_ABOUT THIS TASK_. When a line of the material has the word "EVQLVESGGGLVQAGDSLRLSCTASGRNFITASFAWFRQAPGKEREFVSVIRMILGRTDYADSVRGRFSISADSAKNTVYLQMNSLKPEDTAVYYCAVRSTWTPRLSPSESRYDHWGQGTQVTVSS" in it, copy that line.

_WORKING DATA_.
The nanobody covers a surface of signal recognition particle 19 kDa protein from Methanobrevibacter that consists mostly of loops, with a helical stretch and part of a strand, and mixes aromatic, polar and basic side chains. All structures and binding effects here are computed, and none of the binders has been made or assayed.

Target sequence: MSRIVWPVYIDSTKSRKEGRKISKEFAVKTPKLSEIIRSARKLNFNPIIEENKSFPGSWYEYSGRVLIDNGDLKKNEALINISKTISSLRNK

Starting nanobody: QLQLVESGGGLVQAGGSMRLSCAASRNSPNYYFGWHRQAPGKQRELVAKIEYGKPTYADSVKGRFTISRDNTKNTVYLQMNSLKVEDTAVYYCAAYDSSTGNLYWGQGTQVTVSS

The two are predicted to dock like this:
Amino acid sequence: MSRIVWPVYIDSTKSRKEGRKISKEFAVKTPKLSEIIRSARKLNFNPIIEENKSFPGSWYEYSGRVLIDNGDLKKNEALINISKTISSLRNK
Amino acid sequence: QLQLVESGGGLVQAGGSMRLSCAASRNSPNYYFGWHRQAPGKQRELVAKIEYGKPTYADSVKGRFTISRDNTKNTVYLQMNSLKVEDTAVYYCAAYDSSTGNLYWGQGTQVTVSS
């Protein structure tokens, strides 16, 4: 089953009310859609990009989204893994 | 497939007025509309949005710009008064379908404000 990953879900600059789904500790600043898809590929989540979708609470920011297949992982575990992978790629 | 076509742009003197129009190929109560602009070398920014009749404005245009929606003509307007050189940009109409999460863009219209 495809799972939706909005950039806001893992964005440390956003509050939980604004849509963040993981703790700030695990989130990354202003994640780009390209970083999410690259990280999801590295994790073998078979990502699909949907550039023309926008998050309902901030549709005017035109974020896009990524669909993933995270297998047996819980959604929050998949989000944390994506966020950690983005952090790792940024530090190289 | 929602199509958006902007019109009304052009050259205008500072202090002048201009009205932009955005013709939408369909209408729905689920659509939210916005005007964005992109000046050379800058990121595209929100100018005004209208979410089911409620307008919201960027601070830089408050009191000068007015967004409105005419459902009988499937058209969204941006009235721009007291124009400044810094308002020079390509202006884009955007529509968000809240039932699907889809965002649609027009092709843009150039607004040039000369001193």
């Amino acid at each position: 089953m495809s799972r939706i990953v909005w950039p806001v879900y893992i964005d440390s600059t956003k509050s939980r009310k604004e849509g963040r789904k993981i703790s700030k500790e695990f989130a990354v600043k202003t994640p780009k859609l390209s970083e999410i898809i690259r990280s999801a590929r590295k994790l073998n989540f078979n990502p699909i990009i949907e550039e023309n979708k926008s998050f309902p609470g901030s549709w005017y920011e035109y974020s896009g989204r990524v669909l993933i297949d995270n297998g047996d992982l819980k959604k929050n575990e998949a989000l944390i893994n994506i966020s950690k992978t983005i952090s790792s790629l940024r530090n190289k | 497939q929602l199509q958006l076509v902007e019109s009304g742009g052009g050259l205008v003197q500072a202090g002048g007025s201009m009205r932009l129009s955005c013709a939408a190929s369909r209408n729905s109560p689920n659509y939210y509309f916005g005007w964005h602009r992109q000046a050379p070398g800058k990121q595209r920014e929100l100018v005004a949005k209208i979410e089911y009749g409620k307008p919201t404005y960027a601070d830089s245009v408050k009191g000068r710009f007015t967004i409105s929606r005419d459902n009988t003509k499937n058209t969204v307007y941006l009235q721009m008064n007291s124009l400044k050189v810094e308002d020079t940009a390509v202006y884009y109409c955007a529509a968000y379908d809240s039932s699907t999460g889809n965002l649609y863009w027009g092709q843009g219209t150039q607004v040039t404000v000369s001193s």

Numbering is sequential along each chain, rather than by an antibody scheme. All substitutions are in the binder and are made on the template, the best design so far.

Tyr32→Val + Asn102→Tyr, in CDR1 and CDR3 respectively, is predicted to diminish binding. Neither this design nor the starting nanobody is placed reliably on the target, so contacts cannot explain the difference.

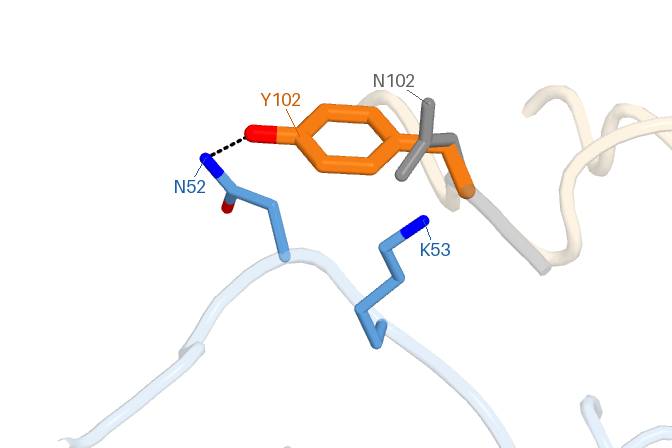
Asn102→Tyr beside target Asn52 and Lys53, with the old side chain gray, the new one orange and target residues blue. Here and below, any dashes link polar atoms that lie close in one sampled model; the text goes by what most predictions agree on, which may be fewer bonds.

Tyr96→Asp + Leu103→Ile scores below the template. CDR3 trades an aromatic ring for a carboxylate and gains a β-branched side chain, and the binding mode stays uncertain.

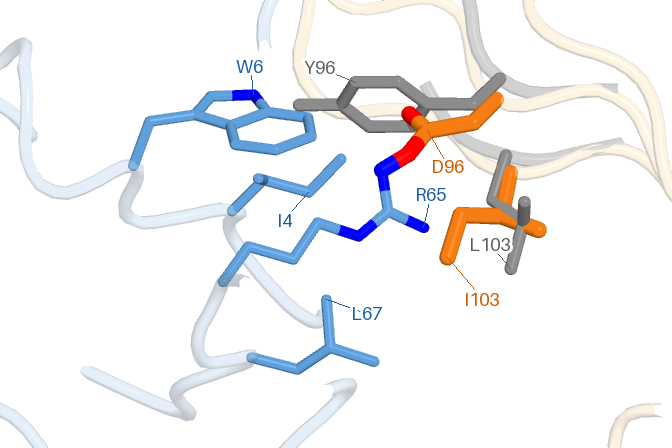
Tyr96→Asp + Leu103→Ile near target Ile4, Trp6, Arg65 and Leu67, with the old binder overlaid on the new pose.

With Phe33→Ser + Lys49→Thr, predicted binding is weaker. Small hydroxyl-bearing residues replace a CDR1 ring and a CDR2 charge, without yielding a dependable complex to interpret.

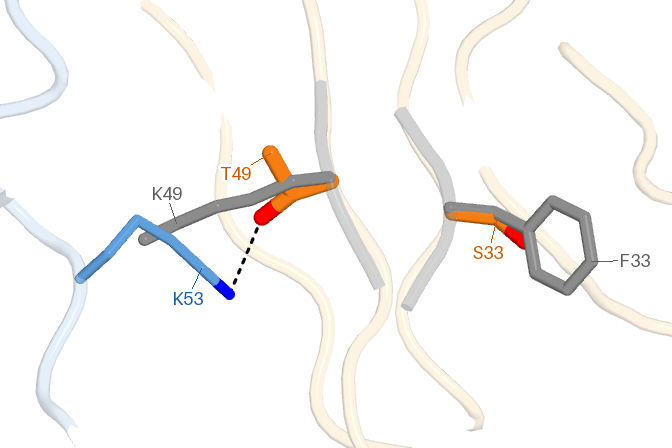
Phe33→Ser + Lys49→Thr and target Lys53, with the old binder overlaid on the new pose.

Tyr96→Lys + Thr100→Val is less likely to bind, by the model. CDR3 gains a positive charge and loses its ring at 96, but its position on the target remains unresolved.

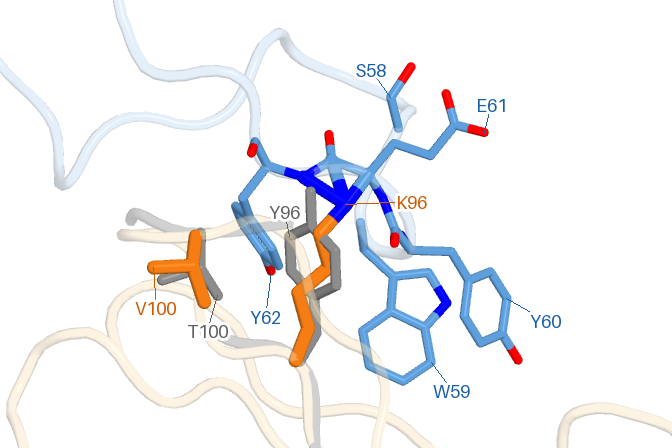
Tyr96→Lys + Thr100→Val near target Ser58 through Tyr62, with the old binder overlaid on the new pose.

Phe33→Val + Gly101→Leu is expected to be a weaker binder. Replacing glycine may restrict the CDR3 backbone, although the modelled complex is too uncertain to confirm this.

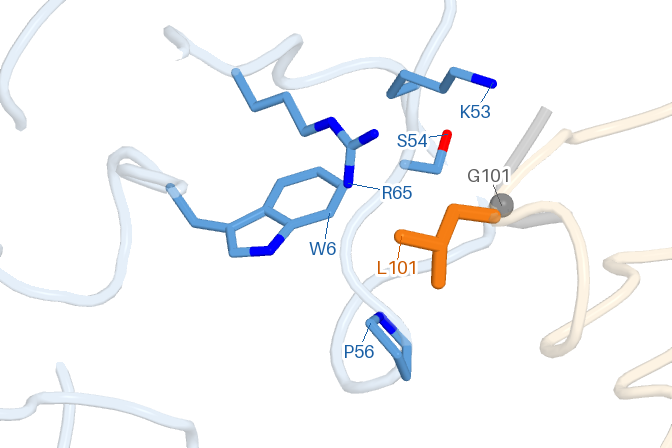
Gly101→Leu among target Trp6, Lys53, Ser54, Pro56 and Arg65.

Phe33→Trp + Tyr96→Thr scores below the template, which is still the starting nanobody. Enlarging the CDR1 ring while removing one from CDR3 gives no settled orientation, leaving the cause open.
...
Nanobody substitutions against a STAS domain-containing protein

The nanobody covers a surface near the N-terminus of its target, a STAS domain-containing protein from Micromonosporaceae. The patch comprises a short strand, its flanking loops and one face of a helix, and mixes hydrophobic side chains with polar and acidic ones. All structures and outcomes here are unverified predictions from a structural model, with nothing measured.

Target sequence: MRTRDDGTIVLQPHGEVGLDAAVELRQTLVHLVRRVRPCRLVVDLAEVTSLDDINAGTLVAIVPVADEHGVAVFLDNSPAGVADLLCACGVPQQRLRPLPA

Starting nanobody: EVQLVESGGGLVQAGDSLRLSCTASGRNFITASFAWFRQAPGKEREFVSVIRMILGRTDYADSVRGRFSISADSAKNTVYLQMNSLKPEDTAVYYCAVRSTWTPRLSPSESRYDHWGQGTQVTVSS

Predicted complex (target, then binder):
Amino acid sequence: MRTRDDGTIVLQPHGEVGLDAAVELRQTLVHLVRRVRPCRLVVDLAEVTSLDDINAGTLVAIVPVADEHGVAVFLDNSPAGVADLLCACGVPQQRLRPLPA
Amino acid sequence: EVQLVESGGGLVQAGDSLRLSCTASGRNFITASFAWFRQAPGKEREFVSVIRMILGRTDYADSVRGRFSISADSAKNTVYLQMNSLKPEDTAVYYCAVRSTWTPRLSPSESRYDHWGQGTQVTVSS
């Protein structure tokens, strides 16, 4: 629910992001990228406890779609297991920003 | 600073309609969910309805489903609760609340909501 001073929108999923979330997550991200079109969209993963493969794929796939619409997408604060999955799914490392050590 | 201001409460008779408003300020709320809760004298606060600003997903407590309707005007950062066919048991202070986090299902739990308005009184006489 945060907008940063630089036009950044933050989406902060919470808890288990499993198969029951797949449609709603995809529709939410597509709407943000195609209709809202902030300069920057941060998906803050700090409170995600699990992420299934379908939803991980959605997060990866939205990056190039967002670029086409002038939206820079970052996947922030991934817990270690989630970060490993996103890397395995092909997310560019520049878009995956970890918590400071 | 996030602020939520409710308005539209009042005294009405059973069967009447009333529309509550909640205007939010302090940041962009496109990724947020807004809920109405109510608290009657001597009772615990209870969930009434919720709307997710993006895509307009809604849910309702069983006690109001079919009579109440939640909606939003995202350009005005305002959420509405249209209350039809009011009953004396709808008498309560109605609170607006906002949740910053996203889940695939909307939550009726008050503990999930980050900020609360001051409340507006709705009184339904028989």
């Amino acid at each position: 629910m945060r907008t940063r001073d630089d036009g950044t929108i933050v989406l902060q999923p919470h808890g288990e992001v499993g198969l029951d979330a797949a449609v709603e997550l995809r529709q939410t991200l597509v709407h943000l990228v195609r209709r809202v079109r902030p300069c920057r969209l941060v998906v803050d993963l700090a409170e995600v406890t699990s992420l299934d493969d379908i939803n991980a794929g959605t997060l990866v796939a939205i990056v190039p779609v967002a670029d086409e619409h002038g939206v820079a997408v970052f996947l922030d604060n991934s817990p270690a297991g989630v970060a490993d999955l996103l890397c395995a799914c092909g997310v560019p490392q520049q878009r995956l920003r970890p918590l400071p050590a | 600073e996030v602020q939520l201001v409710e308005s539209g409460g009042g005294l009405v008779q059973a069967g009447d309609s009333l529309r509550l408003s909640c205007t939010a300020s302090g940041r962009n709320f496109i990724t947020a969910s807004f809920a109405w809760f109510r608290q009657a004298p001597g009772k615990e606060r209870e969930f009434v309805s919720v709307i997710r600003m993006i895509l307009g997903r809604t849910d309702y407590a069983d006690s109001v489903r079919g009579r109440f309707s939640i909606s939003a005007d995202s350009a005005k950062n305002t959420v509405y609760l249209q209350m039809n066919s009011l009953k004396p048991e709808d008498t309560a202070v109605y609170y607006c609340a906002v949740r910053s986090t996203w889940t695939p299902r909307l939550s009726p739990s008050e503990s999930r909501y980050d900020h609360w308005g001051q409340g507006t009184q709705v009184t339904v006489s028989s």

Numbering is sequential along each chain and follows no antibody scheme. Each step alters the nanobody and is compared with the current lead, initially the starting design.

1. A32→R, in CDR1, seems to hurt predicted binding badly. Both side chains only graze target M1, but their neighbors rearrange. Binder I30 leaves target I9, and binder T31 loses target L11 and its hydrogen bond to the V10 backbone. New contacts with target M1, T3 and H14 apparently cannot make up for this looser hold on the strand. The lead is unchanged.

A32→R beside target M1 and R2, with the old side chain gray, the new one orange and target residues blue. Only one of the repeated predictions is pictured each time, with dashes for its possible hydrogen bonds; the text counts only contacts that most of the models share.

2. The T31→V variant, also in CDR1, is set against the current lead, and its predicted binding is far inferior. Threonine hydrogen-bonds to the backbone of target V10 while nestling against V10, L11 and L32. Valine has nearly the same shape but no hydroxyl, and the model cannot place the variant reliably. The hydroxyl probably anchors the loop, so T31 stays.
* * *
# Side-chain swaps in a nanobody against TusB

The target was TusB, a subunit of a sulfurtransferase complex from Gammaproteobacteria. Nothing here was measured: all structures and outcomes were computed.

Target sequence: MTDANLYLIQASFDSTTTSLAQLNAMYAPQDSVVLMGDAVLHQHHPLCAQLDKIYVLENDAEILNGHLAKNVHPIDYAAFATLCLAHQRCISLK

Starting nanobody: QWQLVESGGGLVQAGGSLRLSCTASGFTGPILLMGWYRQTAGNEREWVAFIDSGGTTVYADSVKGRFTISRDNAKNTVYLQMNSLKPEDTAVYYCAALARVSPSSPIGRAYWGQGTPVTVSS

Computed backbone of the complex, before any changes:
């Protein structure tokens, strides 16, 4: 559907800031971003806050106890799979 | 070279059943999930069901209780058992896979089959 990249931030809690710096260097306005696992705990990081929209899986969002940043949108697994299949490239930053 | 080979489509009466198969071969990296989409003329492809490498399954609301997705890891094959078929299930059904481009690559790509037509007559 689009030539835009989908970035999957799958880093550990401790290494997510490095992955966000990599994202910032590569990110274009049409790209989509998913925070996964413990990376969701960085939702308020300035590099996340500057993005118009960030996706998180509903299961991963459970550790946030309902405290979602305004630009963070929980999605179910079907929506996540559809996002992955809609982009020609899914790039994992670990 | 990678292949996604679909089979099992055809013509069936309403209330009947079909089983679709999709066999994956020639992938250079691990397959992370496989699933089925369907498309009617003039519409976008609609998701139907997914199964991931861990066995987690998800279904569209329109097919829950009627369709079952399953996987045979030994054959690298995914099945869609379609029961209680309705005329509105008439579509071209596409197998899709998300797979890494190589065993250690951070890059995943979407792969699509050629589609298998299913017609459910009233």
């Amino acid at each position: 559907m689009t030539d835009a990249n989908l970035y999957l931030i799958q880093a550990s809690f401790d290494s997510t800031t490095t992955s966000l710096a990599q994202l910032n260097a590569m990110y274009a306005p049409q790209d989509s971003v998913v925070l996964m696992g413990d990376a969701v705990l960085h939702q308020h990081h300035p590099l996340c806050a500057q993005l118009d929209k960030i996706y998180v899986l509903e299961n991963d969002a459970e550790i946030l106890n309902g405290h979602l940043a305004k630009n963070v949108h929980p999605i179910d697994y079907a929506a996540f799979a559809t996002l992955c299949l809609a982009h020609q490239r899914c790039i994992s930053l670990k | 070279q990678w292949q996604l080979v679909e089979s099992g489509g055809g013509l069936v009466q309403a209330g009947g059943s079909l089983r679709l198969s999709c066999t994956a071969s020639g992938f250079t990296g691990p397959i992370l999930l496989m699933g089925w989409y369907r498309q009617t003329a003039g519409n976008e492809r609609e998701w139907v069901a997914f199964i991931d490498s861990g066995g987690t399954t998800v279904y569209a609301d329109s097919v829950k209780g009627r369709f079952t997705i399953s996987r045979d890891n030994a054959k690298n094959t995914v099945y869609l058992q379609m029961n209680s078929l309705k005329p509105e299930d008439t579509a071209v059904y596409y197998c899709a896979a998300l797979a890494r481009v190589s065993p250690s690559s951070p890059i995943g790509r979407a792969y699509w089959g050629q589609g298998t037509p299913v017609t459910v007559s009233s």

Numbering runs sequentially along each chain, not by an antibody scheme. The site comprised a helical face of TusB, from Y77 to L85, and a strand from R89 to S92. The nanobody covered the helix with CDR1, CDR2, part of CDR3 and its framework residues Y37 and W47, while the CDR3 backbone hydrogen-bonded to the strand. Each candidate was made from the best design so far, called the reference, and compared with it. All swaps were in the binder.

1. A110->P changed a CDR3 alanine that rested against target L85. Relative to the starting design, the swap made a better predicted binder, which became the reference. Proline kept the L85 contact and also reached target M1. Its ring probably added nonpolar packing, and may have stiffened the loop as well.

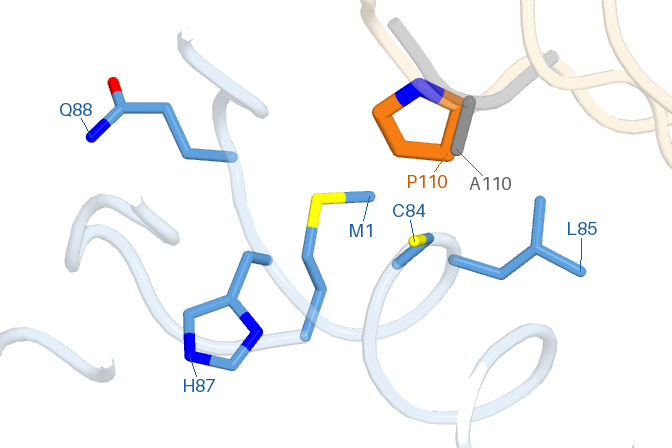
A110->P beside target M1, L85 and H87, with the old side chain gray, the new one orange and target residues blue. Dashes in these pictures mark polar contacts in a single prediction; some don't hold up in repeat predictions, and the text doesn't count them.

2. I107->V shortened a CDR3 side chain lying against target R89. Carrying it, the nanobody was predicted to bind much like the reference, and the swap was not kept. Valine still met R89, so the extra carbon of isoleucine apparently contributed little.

_RESPONSE_.
Starting nanobody: EVQLVESGGGLVQAGDSLRLSCTASGRNFITASFAWFRQAPGKEREFVSVIRMILGRTDYADSVRGRFSISADSAKNTVYLQMNSLKPEDTAVYYCAVRSTWTPRLSPSESRYDHWGQGTQVTVSS
Amino acid sequence: EVQLVESGGGLVQAGDSLRLSCTASGRNFITASFAWFRQAPGKEREFVSVIRMILGRTDYADSVRGRFSISADSAKNTVYLQMNSLKPEDTAVYYCAVRSTWTPRLSPSESRYDHWGQGTQVTVSS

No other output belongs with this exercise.